My fabulously hippy, island-dwelling, Bug-driving boss gave us all Election Day off on condition that we would spend it canvassing. This being the US, he was very carefully to be non-partisan in this suggestion; this being an independent publishing house in Seattle, it was an absolute shoo-in that every single one of us was off to fight for the Dems.

Being a foreigner in a desperate election is simultaneously liberating and disenfranchising. Liberating, in the way that many things about being the foreigner are liberating, you have a certain amount of emotional distance from the situation. But if you're living as a 'native' rather than a 'tourist', by which I mean, hanging out with the locals (rather than in some peculiar expat enclave); working; paying taxes; it's incredibly frustrating to want change and not be able to tangibly effect change.
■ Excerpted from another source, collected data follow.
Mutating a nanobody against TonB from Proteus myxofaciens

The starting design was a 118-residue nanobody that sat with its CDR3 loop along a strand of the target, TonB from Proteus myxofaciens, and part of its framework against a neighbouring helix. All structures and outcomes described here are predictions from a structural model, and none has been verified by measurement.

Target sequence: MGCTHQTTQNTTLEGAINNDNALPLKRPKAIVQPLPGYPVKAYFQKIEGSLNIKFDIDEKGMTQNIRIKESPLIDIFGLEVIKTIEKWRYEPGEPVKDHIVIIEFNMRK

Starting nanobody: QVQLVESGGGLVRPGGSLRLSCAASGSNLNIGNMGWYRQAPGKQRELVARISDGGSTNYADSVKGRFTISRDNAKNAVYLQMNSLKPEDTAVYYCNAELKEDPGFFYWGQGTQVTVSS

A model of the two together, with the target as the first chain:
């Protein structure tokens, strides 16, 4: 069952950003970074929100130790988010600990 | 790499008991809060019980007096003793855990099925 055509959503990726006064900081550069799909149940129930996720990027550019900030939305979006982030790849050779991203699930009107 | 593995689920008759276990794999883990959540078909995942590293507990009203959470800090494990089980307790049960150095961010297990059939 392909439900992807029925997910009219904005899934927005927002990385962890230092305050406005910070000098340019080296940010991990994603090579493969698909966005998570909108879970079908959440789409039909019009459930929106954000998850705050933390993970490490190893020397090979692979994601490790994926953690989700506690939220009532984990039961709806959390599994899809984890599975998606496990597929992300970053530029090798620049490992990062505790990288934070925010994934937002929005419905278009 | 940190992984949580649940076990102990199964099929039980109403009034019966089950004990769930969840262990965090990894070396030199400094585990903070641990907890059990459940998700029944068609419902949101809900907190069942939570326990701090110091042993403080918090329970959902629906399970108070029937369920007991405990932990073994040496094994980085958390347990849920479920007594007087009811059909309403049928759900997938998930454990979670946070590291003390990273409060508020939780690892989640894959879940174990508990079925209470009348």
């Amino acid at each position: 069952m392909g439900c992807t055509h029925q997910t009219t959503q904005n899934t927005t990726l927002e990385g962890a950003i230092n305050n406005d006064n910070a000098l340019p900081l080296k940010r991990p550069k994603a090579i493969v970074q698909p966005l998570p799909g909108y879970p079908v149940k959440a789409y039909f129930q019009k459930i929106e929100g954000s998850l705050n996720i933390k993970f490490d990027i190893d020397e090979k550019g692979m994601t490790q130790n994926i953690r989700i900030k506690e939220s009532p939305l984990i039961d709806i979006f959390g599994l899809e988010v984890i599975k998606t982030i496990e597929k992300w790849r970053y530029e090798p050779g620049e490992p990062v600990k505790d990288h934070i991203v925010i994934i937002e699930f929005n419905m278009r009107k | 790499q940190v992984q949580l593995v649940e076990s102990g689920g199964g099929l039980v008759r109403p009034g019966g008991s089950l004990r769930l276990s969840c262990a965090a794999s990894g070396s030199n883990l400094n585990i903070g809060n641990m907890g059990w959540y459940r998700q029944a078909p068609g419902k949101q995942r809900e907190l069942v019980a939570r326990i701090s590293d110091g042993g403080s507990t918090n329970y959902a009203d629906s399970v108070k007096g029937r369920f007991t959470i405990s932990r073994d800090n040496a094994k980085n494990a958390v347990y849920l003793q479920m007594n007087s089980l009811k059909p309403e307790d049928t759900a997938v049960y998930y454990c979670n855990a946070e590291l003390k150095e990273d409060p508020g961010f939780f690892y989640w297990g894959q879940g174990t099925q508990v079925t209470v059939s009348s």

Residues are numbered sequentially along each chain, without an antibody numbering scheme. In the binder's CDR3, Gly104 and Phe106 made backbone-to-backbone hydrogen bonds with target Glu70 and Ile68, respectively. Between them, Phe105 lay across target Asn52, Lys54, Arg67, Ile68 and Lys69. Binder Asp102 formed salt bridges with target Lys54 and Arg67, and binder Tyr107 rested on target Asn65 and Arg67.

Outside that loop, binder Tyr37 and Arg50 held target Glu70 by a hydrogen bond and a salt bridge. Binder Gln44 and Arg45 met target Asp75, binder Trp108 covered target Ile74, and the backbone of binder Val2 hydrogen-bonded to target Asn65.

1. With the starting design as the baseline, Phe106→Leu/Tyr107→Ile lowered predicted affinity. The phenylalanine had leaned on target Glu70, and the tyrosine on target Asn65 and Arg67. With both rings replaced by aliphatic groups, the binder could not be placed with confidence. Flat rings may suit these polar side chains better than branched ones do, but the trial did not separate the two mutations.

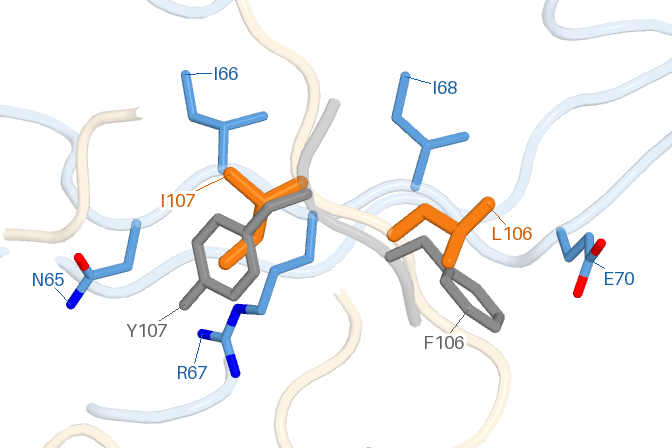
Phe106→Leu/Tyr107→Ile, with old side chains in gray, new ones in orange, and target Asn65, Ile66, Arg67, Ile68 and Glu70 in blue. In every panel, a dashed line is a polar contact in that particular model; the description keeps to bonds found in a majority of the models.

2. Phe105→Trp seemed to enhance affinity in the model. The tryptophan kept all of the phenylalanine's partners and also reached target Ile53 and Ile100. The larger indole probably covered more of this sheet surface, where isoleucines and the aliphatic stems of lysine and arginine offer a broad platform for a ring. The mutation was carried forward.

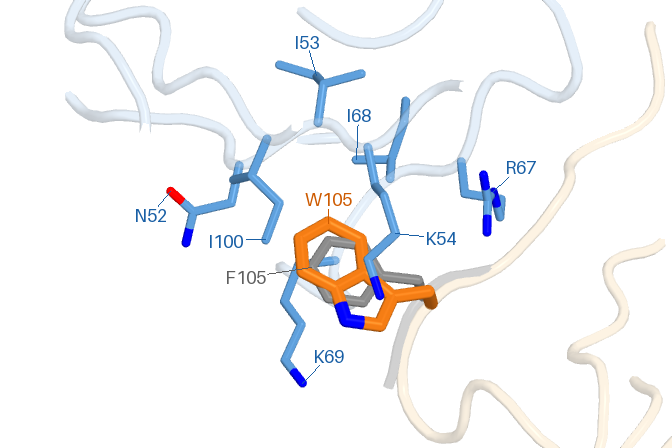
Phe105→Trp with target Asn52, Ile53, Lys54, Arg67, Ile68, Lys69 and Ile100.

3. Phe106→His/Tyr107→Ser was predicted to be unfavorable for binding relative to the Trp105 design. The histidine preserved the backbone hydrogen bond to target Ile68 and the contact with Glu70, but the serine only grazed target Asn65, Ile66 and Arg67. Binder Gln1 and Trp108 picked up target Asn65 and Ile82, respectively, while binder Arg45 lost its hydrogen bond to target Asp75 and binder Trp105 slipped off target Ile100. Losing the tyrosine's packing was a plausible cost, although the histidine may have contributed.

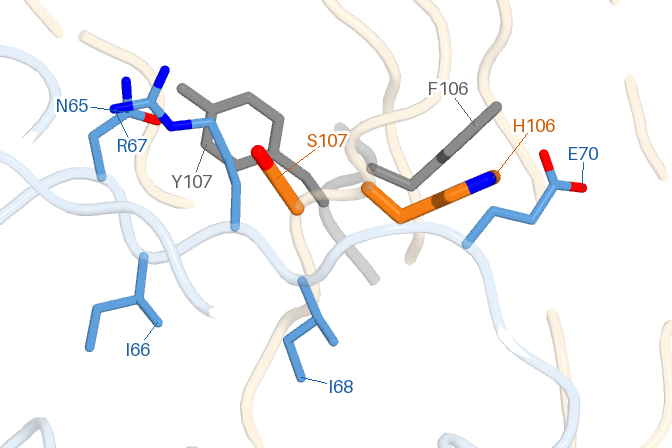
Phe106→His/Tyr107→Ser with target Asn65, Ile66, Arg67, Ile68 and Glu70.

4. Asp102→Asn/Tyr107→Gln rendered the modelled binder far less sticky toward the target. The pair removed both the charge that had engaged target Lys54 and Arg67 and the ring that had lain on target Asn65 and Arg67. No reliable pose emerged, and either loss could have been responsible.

And yes, I mean 'effect', not 'affect', grammar nerds.

So I did what I could, and I did it as sincerely and as desperately as it could be done. I went to Nordstrom and bought the VOTE!!! t-shirt in case being confronted with my boobs was likely to sway anyone to the polls (this is pre-kids; said boobs were not unimpressive, if I say so myself). I called our local branch of the Democrat Party and offered my services. And I spent election day in the local office in a sterile office park, dialing my way through a list of numbers and asking each person if they'd voted today and who they'd voted for (none of the British squeamishness about this being 'too personal' a question).

It was a strange feeling; a sense of utter urgency, and a need to be DOING something, dammit. Americans, I think, are inherently more politicised than the British. Whether that has to do with British disinclination to talk about such things, or the American democracy (with a small d); but it was actually really energising to be around.

Everyone (well; everyone in our uber-liberal gang of pals in uber-liberal West Coast Seattle) was so desperate for a Democrat win that you could feel the vote being pulled there, inch by inch.
It was like a tug-of-war with a really stupid, but far-bigger-than-you person on the other side. And, to be honest, Kerry was never the best candidate for the Dems; he was essentially a spoiled rich kid just like Bush, and a bit dull. But he was the best of a mediocre bunch, and so we got behind him and we fought.

All of which brings me to how utterly, nerve-wrenchingly thrilling it is to be back in Britain for the first decent election it feels like we've had since (in my voting time, at least) 1997; and in reality, for absolutely ever. It does feel a bit like that 2004 campaign, in the sense that neither poor beleagured Gordy (though as the girl who always falls for the drummer in the band, he does have a certain appeal) or Slick Nick Clegg really have the Obama-appeal. The real emphasis for voting here is 'anyone but Cameron'. But that vitality, that sense of unity, the urgency of it all, and the huge amount of sheer energy it's bringing to the country, is really, really interesting. And it's good to be home for it, where I have a vote.

Now: fingers crossed, and off to the polls we go.

PS Nigel Barton is, in essence, Dennis Potter's alter ego. I know, I know; any excuse to slip in a reference to the Forest...



2 comments:

Shep said...

Tory? Did I just read that right?

Sarah said...

Sweet Jesus, NO! My point is that Clegg/Brown may not be Obama, but I'd sooner
vote for a one-legged sheep than for Cameron. That clear things up?